不整脈治療の第一人者が語る“アスリートと心臓の歴史”「訓練厳しい自衛隊員も症例多い」
かつて“不治の病”とも言われていた不整脈の治療が飛躍的に進歩したことで、選手生命が伸びたアスリートは多い。不整脈治療の国内第一人者の1人で、東京心臓不整脈病院の理事長・院長を務める鵜野起久也(うの・きくや/66)さんに不整脈治療の今を聞いた。鵜野さんは、プロスキーヤーで冒険家の三浦雄一郎さんのエベレスト登頂をアシストした経験を持つ。

東京心臓不整脈病院の理事長・院長を務める鵜野起久也さん
かつて“不治の病”とも言われていた不整脈の治療が飛躍的に進歩したことで、選手生命が伸びたアスリートは多い。不整脈治療の国内第一人者の1人で、東京心臓不整脈病院の理事長・院長を務める鵜野起久也(うの・きくや/66)さんに不整脈治療の今を聞いた。鵜野さんは、プロスキーヤーで冒険家の三浦雄一郎さんのエベレスト登頂をアシストした経験を持つ。(取材・文=宮脇広久)
不整脈の治療は、1980年代に米国で「カテーテルアブレーション」が開発され画期的な進歩を遂げた。カテーテル(細い管)を足の付け根などの血管から挿入して心臓まで進め、不整脈の発生源となっている心筋の部位を高周波電流で焼灼することによって、異常を抑える治療法だ。日本でも94年から保険適応となり、急速に普及した。

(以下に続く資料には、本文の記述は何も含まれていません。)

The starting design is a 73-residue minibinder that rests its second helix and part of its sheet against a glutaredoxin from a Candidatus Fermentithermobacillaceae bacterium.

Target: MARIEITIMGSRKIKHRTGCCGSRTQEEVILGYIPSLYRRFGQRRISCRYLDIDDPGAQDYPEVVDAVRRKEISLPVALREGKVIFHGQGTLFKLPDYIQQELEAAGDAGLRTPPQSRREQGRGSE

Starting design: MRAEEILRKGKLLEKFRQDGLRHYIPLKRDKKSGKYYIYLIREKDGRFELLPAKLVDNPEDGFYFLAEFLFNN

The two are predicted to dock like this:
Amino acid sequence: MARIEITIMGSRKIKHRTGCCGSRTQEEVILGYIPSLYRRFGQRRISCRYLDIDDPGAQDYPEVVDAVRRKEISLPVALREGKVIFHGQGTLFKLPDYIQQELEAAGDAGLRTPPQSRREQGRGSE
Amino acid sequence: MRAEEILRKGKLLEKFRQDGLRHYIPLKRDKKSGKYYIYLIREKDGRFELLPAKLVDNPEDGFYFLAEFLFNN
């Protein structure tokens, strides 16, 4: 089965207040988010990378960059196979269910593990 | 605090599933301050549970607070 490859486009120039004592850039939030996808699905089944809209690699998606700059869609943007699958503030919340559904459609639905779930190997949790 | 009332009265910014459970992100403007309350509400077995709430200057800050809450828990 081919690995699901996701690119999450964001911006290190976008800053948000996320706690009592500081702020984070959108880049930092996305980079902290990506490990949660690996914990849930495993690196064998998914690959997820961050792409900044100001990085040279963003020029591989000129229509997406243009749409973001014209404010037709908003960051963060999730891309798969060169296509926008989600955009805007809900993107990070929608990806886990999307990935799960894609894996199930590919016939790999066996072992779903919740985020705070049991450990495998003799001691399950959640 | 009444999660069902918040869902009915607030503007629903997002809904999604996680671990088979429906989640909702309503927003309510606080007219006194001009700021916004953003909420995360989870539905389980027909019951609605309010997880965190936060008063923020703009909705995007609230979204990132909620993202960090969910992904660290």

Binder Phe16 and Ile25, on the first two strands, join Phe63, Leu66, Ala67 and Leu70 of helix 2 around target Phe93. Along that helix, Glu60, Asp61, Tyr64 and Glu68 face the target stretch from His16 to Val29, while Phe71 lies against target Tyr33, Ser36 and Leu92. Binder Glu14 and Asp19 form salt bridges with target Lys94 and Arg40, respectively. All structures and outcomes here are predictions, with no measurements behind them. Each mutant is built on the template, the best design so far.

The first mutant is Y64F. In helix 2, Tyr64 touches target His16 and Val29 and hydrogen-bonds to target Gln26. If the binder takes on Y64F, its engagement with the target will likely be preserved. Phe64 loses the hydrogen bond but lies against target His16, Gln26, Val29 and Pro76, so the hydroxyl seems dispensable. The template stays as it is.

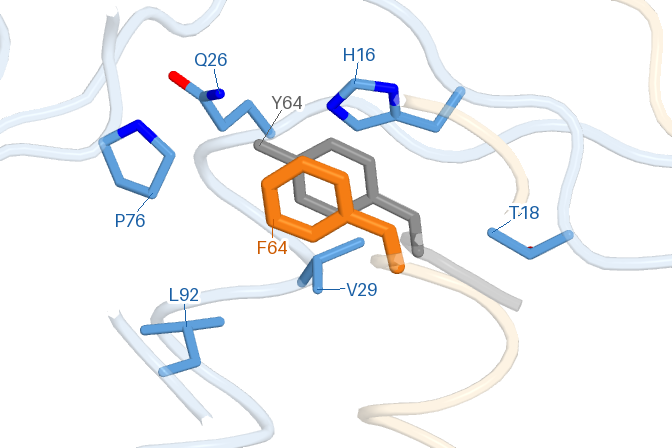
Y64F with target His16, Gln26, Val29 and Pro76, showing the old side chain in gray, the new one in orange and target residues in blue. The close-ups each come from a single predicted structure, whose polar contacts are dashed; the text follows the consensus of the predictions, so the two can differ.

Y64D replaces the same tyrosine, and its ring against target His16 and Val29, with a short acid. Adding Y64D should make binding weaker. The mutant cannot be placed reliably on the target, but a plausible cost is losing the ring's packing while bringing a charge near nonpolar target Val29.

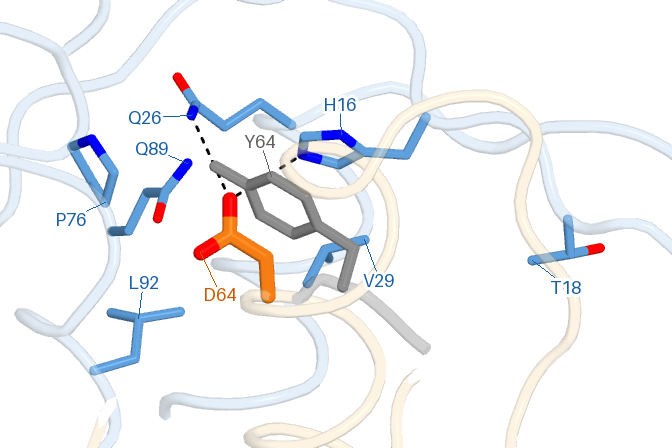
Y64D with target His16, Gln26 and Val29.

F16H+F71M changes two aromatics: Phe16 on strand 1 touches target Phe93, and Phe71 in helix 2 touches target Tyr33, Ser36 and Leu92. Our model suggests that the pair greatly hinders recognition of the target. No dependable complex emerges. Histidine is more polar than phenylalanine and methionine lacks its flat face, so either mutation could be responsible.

たとえば野球界では、通算206勝193セーブの江夏豊さん、ヤクルトの茂木栄五郎内野手、オイシックス新潟の笠原祥太郎投手(元中日、DeNA)らが、過去にカテーテルアブレーション手術で不整脈を克服している。
鵜野さんは、日本国内の“不整脈治療の聖地”と言われた茨城・土浦協同病院の循環器内科部長を務めるなど、長年にわたって研究・施術を重ね、通算で約1万9000件ものカテーテルアブレーション手術を手掛けている。2021年6月には東京都江戸川区に「東京心臓不整脈病院」を開院し、理事長・院長に就任。66歳の今も自ら、多い時には1日4~5件、計7~8時間もの手術を行っている。

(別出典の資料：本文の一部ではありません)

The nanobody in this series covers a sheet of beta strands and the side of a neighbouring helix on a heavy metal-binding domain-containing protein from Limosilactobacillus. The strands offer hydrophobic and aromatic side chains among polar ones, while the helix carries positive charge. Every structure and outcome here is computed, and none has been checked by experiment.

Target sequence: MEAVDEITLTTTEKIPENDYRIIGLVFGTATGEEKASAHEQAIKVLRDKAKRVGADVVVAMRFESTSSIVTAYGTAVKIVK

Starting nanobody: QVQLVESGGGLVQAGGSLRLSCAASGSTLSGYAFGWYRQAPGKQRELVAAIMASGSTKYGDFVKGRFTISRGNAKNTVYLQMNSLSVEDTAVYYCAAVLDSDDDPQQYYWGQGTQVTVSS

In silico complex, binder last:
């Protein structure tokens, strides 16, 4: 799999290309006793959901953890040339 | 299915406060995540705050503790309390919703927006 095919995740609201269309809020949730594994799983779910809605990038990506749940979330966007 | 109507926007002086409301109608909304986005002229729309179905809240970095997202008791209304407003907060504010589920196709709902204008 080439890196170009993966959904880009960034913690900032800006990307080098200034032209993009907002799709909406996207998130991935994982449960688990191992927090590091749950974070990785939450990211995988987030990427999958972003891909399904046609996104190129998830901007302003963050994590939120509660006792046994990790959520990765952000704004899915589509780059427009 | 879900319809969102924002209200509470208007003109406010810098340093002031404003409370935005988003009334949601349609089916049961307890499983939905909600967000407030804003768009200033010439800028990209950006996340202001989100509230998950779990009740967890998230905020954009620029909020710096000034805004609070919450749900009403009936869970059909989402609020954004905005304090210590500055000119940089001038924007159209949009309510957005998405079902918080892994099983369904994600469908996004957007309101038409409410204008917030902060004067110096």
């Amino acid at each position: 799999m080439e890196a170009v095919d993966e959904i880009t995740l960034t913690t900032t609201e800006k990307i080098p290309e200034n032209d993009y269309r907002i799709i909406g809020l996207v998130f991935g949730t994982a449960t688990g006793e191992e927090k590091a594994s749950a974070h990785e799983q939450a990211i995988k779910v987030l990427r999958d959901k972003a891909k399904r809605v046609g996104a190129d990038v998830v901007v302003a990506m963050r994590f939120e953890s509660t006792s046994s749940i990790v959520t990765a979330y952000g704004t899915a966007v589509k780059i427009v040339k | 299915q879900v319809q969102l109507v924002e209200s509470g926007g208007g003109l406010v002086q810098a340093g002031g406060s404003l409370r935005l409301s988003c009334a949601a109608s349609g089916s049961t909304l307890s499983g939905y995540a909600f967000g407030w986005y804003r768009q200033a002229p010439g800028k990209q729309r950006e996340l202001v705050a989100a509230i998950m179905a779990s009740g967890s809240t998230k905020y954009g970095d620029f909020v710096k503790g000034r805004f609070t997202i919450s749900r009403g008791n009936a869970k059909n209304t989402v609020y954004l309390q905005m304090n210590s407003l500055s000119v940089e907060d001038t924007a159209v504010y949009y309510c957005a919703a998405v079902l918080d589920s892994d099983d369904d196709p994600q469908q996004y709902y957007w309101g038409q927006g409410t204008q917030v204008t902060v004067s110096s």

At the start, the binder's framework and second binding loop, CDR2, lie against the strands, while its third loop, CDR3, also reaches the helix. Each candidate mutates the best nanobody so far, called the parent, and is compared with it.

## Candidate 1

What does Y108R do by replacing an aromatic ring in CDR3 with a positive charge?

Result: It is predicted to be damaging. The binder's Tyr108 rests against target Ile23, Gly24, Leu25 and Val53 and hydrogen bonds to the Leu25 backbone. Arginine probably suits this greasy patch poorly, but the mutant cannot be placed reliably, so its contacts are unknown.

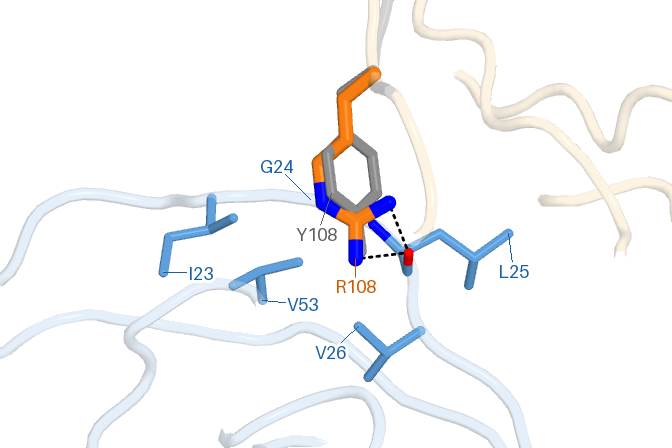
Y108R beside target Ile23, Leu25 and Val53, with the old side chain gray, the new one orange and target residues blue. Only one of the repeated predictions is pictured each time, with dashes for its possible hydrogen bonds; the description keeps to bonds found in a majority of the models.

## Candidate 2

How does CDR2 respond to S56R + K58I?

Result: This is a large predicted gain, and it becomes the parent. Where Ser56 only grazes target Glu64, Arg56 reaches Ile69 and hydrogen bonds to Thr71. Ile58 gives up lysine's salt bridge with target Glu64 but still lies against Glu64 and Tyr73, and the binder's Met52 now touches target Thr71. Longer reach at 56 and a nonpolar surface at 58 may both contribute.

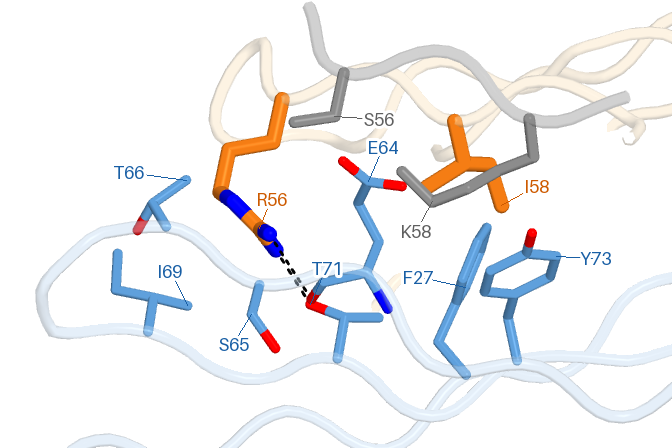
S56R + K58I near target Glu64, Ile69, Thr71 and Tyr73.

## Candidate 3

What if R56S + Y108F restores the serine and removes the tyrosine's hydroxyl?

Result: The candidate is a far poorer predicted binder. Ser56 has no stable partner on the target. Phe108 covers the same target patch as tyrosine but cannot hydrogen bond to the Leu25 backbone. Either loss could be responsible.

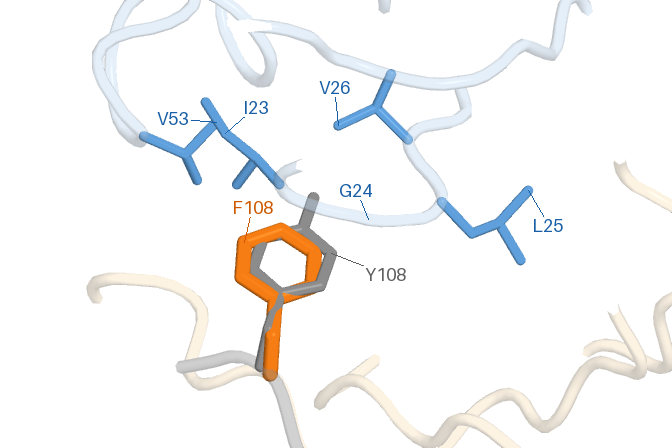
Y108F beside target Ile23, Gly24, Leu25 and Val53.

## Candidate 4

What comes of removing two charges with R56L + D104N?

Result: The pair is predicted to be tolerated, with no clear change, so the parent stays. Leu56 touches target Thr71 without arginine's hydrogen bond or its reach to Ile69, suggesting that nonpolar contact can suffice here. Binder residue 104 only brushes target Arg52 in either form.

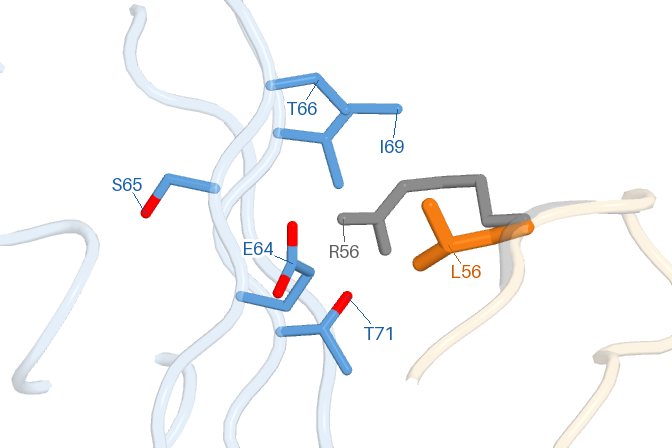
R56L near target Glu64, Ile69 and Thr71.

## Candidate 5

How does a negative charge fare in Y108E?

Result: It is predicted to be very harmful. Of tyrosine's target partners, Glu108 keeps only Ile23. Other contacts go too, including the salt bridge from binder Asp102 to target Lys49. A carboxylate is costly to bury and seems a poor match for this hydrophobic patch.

「スポーツ選手や、日頃から厳しい訓練を積んでいる自衛隊員などに、不整脈の症例が比較的多いと思います」と鵜野さん。これまでプロ、アマを問わず、野球、サッカー、ボクシングなどの選手の手術を手掛けてきた。
その中で最も印象的なのは2008年5月、三浦雄一郎氏の75歳でのエベレスト登頂だ。前年の秋ごろ、不整脈を抱えていた三浦氏に2度のカテーテルアブレーション手術を施したのが、当時、土浦協同病院にいた鵜野さんだった。実際のエベレスト登頂でも三浦氏の心拍数などのデータを、インターネットを通じて日本で受信し、アドバイスを送った。
「ドクターストップではなく、先生はドクターゴーですね」
6~7合目に差し掛かった時、「脈が飛ぶ感じがする。これ以上登っても大丈夫か?」と不安を吐露する三浦氏を、鵜野さんが「それは脈が速くなれば消える性質のもので、不整脈にはつながりません。絶対に登れます。僕を信じて登ってください」と激励する一幕もあったという。

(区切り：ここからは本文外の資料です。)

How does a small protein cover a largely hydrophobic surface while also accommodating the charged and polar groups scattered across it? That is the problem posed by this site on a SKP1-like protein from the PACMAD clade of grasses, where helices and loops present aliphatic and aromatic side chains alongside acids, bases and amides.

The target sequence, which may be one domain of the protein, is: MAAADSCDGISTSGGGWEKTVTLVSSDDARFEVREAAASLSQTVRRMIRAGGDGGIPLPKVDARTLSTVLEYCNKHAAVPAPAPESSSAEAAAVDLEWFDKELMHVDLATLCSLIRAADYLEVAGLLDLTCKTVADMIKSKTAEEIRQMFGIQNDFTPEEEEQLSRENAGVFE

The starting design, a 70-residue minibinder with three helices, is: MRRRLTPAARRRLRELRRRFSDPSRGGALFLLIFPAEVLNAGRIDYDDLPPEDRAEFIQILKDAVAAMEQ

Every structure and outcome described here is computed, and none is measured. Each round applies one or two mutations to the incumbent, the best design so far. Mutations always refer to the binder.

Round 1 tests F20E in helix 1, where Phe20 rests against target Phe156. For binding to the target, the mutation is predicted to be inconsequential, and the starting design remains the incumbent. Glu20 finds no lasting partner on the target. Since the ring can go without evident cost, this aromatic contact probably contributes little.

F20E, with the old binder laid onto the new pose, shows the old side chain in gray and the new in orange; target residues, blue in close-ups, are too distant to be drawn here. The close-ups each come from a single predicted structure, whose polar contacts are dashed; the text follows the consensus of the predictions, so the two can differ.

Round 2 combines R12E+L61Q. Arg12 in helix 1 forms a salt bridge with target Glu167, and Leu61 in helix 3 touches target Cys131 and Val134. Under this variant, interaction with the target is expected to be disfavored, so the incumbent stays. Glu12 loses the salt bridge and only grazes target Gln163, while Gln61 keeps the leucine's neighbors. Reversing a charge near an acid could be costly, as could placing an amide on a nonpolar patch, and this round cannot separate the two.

「後日、三浦さんの娘さん(恵美里さん)から『ドクターストップという言葉はよく聞きますが、先生は“ドクターゴー”でしたね』と言っていただきました」と鵜野さん。
三浦氏はその後、13年にも80歳でエベレスト登頂を果たし、エベレスト最高齢登頂者となった。鵜野さんにとっても「心臓を治療し若返らせることは、人生の再構築、アンチエイジングにつながることを実感しました」という、感慨深いプロジェクトとなった。
今も66歳にして手術の現場に立ち続けている鵜野さん自身、体調管理を含め、アスリートに似たストイックな生活を送っている。「そこは、若い人と大きなギャップを感じています。最近の若い人はQOL(クオリティ・オブ・ライフ)を意識し、私生活を充実させていて、それはそれですごくいいことだと思いますが、僕ら昭和世代の人間はそういう教育を受けていない。これまでの僕の人生は、休日にも救急患者への対応などがあって、余暇の方が逆に疲れるほどです。僕はゴルフを1度もやったことがありませんから」と苦笑する。
今後も臨床にこだわり、一途に医療へ携わっていく決意は変わらない。「何でもそうじゃないですか? どこまで腹をくくって、自分の人生を懸けられるか。(プロ野球最多の通算868本塁打を誇る)王貞治さんはどれだけバットを振り、大谷翔平選手はどれだけ人生を野球で埋めてきたか、という話でしょう」とアスリートの世界になぞらえた。